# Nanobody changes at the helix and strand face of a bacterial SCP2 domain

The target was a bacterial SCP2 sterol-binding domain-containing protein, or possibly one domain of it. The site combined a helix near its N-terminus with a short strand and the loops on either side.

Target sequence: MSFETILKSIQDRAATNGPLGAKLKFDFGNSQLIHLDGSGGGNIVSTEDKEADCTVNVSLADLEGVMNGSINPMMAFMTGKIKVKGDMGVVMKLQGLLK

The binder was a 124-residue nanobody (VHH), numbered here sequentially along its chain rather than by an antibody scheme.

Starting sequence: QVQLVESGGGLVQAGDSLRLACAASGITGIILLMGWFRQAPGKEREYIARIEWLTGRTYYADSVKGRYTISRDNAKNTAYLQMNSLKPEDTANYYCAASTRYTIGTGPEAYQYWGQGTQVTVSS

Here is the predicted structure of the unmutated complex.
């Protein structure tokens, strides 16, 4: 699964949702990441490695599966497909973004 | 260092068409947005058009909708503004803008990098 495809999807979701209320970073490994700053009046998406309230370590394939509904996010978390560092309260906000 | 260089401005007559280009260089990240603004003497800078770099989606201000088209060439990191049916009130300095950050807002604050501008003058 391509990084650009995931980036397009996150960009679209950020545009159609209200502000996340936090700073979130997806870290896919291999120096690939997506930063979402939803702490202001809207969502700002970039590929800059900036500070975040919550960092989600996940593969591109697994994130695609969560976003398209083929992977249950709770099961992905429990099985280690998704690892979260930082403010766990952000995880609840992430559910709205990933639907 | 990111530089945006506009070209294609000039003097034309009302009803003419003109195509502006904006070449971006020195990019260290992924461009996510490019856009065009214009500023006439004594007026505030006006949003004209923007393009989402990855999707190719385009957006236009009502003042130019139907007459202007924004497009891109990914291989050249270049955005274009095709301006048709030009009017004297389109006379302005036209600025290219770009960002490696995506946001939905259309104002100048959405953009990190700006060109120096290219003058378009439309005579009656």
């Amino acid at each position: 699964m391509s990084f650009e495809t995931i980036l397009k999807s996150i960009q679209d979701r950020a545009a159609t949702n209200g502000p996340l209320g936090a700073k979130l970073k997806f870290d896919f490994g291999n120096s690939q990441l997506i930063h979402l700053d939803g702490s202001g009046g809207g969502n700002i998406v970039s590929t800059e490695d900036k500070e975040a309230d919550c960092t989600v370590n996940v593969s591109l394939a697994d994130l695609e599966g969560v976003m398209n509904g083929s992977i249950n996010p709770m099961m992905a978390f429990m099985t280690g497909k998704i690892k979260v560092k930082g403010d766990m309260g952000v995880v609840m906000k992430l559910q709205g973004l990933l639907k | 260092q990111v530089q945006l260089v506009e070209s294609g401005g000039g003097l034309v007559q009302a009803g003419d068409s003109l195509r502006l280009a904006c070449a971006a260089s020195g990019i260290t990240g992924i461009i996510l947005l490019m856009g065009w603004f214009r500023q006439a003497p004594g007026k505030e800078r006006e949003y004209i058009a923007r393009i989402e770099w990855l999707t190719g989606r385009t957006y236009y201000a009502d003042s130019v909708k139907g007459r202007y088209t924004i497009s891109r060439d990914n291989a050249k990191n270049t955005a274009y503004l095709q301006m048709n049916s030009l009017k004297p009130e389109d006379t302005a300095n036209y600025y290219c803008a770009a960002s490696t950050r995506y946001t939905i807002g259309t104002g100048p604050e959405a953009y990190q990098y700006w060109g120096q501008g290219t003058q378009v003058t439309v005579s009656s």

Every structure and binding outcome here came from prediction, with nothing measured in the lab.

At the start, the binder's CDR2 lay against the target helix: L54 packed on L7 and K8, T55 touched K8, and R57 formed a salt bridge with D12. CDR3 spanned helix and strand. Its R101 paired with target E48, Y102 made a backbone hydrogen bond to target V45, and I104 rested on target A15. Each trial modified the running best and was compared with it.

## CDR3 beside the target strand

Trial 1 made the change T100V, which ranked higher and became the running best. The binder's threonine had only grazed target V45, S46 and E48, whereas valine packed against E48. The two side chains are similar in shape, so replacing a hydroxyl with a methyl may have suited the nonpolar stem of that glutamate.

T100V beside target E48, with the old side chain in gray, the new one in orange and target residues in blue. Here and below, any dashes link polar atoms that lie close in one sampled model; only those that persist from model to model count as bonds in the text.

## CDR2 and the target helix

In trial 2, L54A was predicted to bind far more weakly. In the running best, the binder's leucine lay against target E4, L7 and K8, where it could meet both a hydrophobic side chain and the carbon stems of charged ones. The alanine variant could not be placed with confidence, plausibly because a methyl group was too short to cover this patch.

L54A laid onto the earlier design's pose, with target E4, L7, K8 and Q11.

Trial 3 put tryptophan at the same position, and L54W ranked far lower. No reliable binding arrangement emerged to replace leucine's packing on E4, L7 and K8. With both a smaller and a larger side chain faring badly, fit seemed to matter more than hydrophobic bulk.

---

Task description
Which lines in the data above contain "sequence"? Show each one.

Response to this task
Target sequence: MSFETILKSIQDRAATNGPLGAKLKFDFGNSQLIHLDGSGGGNIVSTEDKEADCTVNVSLADLEGVMNGSINPMMAFMTGKIKVKGDMGVVMKLQGLLK
Starting sequence: QVQLVESGGGLVQAGDSLRLACAASGITGIILLMGWFRQAPGKEREYIARIEWLTGRTYYADSVKGRYTISRDNAKNTAYLQMNSLKPEDTANYYCAASTRYTIGTGPEAYQYWGQGTQVTVSS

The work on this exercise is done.